◆ **Work item**
Find the lines of data that contain the string "Amino", then list them.

── Source material ──

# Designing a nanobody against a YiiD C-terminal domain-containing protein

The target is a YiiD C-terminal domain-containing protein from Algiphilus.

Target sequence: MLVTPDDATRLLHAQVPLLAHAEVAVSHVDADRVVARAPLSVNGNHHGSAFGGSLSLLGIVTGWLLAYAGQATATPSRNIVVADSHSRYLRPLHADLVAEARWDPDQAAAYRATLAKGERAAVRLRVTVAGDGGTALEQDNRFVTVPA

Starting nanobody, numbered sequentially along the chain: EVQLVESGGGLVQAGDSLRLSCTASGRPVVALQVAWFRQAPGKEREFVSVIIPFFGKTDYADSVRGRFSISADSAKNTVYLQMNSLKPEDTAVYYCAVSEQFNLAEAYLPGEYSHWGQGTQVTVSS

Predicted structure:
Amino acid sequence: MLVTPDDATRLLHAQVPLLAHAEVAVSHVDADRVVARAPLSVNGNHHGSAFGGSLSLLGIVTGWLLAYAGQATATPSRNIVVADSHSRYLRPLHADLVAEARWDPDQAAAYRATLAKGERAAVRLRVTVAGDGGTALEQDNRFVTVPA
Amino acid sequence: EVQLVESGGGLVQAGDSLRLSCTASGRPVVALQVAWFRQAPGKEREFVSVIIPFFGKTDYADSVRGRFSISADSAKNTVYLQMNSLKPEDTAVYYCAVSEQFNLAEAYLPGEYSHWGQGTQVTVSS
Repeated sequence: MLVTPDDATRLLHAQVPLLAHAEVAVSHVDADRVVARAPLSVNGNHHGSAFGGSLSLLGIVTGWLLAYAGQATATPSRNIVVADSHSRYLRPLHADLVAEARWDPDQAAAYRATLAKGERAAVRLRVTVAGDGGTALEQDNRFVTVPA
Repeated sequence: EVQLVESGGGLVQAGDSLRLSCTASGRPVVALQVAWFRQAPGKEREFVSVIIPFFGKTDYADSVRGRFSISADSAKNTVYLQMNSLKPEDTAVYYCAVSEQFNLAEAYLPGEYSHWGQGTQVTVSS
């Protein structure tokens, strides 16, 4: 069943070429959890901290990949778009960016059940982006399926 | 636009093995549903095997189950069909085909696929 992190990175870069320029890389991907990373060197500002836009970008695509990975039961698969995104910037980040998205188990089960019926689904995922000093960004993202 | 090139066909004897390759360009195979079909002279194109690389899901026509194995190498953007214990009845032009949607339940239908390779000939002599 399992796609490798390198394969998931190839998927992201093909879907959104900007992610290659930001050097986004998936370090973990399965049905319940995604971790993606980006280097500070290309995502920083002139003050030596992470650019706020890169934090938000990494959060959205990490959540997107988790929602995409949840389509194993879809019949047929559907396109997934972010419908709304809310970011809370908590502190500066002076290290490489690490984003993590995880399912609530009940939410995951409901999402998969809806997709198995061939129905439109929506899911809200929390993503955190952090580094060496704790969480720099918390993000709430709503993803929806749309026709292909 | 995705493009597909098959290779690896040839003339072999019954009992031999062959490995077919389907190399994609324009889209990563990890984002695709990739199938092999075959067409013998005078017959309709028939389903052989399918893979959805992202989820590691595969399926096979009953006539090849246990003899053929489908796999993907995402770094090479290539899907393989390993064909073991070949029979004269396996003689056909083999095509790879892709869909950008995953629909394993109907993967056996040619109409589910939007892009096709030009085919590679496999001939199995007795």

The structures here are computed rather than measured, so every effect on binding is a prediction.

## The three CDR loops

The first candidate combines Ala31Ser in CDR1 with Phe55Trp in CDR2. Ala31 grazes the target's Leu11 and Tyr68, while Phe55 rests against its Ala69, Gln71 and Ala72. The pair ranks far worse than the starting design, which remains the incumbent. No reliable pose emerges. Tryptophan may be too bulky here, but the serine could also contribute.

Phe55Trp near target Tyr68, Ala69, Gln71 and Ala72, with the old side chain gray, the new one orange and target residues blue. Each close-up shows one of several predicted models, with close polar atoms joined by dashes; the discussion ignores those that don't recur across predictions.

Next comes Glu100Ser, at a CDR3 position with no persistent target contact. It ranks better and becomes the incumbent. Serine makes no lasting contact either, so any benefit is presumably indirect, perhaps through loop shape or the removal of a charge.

───

◆ **Result of the task**
Amino acid sequence: MLVTPDDATRLLHAQVPLLAHAEVAVSHVDADRVVARAPLSVNGNHHGSAFGGSLSLLGIVTGWLLAYAGQATATPSRNIVVADSHSRYLRPLHADLVAEARWDPDQAAAYRATLAKGERAAVRLRVTVAGDGGTALEQDNRFVTVPA
Amino acid sequence: EVQLVESGGGLVQAGDSLRLSCTASGRPVVALQVAWFRQAPGKEREFVSVIIPFFGKTDYADSVRGRFSISADSAKNTVYLQMNSLKPEDTAVYYCAVSEQFNLAEAYLPGEYSHWGQGTQVTVSS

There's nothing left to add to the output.